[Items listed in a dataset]
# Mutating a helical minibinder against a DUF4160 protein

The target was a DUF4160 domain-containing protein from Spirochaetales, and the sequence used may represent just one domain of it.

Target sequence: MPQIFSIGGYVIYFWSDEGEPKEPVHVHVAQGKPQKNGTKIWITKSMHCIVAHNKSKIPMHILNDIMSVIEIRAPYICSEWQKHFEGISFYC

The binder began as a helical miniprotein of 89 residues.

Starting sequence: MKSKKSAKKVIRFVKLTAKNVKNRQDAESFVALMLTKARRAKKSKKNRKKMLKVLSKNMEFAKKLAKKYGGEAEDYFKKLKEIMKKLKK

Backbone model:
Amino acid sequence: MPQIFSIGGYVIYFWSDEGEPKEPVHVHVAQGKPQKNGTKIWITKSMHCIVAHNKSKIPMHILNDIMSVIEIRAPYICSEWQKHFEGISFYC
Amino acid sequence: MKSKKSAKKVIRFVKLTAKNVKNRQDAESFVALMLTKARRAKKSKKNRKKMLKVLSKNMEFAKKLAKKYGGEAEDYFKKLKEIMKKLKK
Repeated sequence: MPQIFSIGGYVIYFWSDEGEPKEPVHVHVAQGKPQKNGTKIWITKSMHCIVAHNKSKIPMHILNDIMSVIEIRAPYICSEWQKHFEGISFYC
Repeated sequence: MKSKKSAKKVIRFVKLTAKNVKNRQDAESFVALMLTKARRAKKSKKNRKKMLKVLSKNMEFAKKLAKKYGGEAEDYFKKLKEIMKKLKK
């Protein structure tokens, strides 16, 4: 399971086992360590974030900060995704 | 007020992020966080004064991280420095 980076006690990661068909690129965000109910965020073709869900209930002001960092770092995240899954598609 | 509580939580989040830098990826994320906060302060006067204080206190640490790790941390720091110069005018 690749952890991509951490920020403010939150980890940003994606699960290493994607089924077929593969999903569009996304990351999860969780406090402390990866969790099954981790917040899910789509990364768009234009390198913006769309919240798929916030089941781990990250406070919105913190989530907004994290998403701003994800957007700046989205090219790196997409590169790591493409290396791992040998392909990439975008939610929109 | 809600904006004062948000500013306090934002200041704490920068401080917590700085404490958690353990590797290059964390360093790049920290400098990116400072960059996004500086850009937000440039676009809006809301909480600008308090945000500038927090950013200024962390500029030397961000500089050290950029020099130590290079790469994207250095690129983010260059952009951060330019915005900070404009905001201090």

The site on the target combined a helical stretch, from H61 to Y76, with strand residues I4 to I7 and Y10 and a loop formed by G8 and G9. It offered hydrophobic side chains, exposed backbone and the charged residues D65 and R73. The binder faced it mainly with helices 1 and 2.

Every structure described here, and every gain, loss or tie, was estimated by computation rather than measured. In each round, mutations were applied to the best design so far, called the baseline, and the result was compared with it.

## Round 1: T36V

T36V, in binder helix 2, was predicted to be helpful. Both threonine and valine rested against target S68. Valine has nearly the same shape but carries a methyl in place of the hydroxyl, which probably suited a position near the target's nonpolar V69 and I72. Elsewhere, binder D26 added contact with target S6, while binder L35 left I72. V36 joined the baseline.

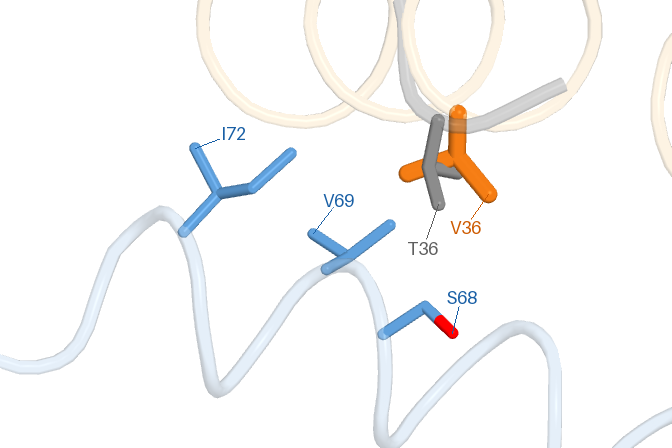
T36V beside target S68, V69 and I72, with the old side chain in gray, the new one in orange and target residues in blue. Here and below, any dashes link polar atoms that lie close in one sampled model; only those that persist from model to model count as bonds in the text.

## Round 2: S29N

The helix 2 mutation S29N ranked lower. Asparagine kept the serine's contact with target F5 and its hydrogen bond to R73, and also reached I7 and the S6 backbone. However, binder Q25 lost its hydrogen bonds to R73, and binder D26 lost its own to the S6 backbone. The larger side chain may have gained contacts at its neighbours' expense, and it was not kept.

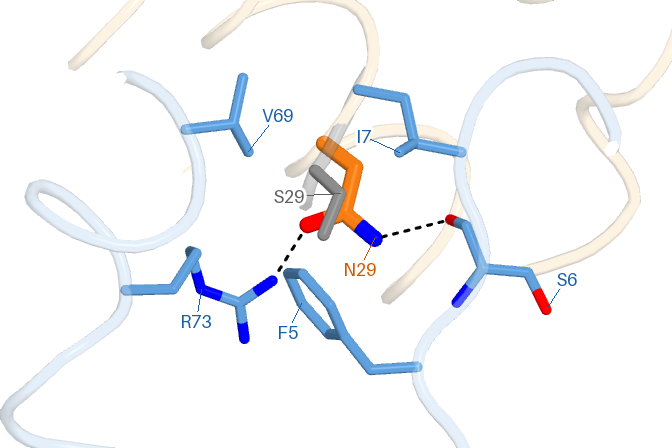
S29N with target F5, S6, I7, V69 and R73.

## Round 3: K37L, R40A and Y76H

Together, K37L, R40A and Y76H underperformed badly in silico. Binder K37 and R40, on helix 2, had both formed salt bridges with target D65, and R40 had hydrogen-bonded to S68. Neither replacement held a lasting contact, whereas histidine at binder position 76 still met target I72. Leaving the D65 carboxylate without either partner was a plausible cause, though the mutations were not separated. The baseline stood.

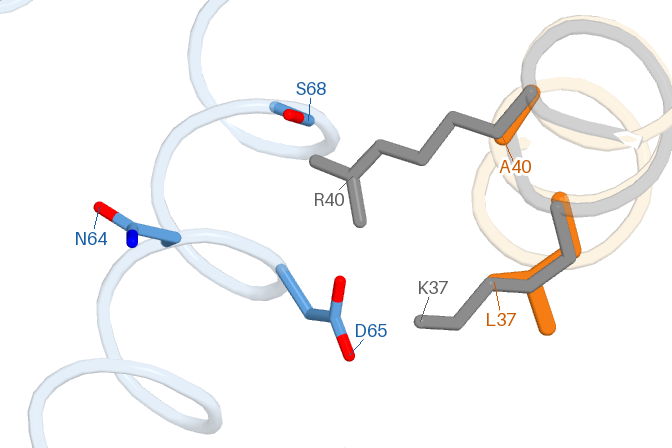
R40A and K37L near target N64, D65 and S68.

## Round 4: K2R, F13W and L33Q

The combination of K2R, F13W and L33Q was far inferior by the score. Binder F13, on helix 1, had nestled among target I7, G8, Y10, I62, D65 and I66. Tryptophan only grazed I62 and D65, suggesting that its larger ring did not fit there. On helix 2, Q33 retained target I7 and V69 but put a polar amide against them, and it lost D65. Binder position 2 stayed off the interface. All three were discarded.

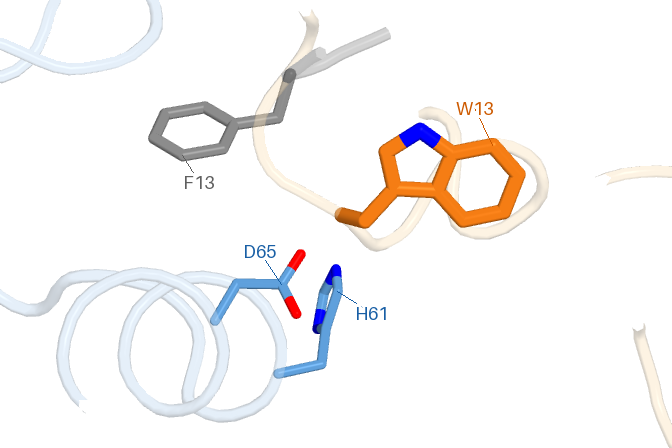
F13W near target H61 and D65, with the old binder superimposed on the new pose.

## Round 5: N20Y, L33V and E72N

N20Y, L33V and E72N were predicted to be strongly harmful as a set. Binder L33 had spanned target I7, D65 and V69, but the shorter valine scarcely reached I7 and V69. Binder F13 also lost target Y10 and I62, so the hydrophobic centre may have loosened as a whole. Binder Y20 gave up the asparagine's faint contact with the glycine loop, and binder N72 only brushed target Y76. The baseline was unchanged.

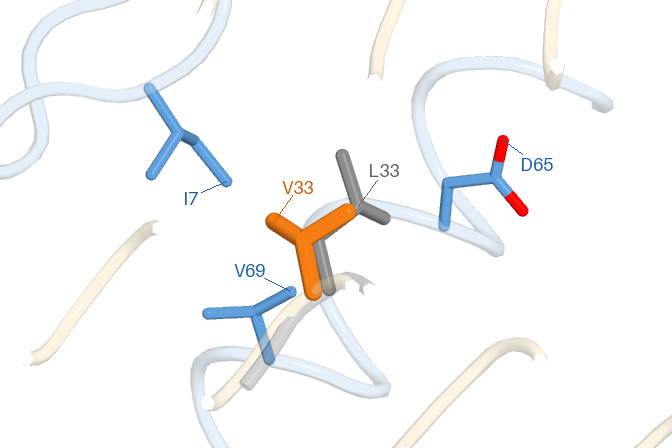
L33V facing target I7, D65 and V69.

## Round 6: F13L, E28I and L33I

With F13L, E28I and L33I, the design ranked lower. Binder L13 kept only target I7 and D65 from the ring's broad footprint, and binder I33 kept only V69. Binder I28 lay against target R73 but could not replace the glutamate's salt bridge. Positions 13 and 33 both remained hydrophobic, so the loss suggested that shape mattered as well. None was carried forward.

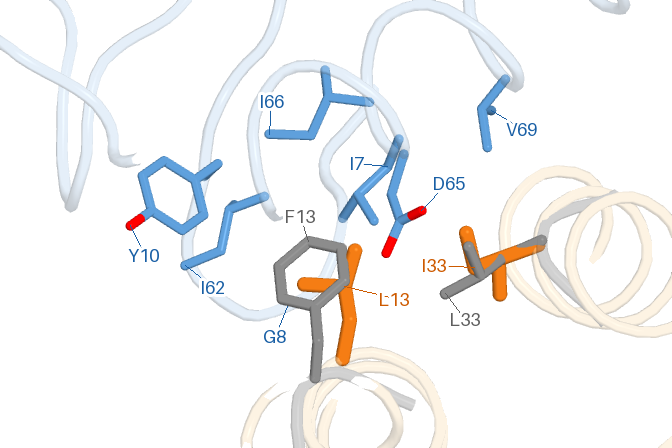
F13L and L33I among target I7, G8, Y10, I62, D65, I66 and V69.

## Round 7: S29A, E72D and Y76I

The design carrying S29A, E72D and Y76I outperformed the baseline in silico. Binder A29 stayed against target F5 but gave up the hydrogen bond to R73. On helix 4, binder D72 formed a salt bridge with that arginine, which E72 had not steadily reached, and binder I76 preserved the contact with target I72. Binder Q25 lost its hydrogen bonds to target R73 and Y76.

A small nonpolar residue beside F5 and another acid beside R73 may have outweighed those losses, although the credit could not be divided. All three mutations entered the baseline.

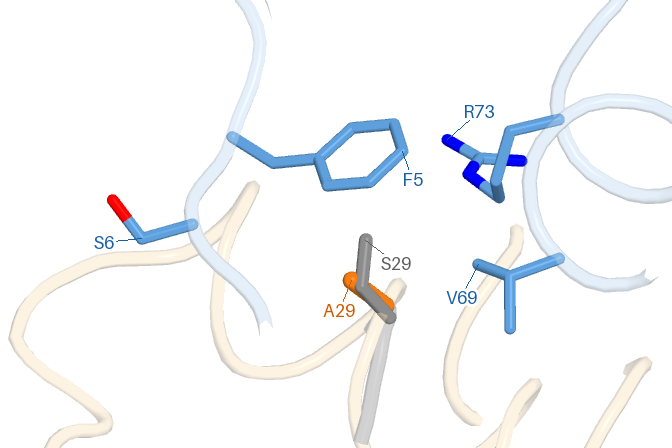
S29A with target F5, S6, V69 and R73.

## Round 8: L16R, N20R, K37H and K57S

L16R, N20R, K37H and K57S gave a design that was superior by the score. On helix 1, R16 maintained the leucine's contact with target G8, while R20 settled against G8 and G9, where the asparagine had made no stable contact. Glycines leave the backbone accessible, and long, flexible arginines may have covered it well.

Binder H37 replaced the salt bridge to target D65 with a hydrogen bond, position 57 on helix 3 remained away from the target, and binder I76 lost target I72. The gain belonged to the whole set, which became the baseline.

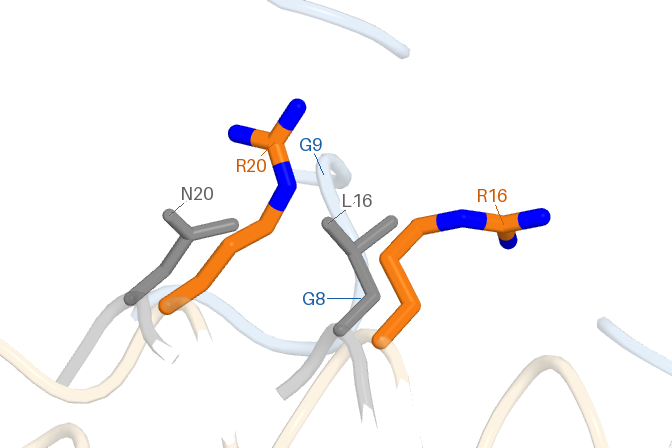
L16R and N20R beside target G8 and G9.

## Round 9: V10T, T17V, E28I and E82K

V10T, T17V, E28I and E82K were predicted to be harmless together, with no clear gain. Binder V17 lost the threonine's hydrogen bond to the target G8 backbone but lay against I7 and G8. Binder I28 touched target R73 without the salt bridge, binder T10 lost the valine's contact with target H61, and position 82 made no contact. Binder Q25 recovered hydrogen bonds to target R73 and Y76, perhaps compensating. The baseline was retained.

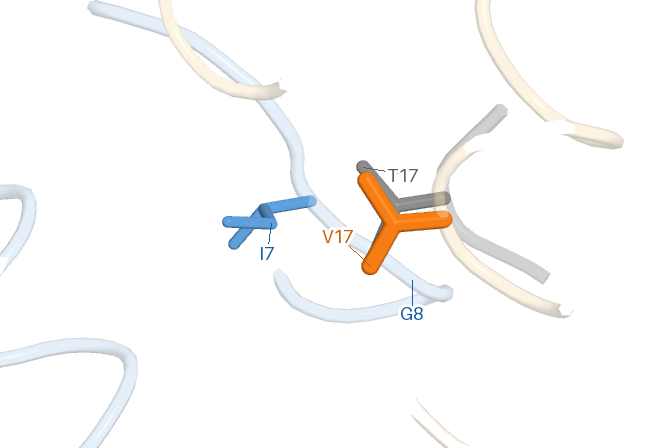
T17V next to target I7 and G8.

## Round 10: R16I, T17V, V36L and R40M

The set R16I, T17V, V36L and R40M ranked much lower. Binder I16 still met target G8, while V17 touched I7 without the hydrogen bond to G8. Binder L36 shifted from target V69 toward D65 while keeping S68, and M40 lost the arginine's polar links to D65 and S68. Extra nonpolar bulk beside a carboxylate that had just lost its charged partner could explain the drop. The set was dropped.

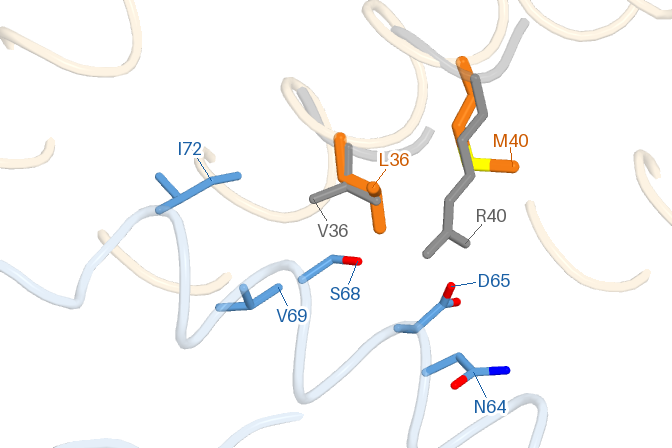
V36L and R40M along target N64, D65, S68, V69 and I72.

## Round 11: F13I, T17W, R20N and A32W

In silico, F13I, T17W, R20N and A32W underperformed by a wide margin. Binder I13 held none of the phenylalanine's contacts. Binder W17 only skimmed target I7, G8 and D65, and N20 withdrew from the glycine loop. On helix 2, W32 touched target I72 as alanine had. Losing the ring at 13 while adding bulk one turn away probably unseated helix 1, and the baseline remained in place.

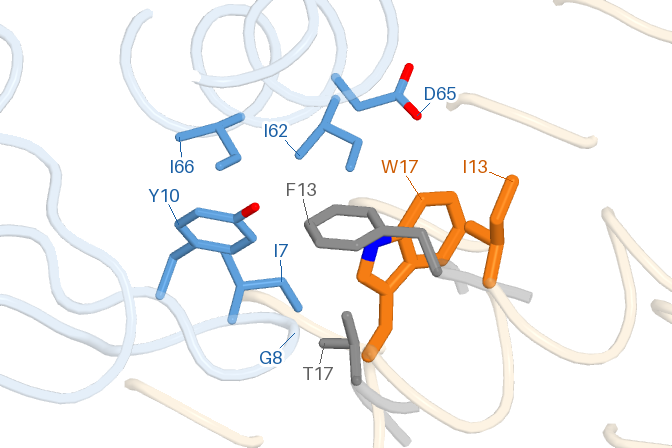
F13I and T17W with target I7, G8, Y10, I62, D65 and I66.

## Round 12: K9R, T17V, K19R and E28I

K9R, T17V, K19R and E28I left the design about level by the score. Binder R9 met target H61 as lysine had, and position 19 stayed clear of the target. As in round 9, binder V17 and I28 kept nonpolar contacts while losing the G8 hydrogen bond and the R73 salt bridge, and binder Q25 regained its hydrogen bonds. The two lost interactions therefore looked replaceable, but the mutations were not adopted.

* [EXERCISE PROMPT]
Every line above in the stretch from the one with "F13L and L33I" through the one with "## Round 9: V10T, T17V, E28I and E82K" is to be transcribed exactly, ends included. No picture is copied.

* [YOUR SOLUTION]
F13L and L33I among target I7, G8, Y10, I62, D65, I66 and V69.

## Round 7: S29A, E72D and Y76I

The design carrying S29A, E72D and Y76I outperformed the baseline in silico. Binder A29 stayed against target F5 but gave up the hydrogen bond to R73. On helix 4, binder D72 formed a salt bridge with that arginine, which E72 had not steadily reached, and binder I76 preserved the contact with target I72. Binder Q25 lost its hydrogen bonds to target R73 and Y76.

A small nonpolar residue beside F5 and another acid beside R73 may have outweighed those losses, although the credit could not be divided. All three mutations entered the baseline.

S29A with target F5, S6, V69 and R73.

## Round 8: L16R, N20R, K37H and K57S

L16R, N20R, K37H and K57S gave a design that was superior by the score. On helix 1, R16 maintained the leucine's contact with target G8, while R20 settled against G8 and G9, where the asparagine had made no stable contact. Glycines leave the backbone accessible, and long, flexible arginines may have covered it well.

Binder H37 replaced the salt bridge to target D65 with a hydrogen bond, position 57 on helix 3 remained away from the target, and binder I76 lost target I72. The gain belonged to the whole set, which became the baseline.

L16R and N20R beside target G8 and G9.

## Round 9: V10T, T17V, E28I and E82K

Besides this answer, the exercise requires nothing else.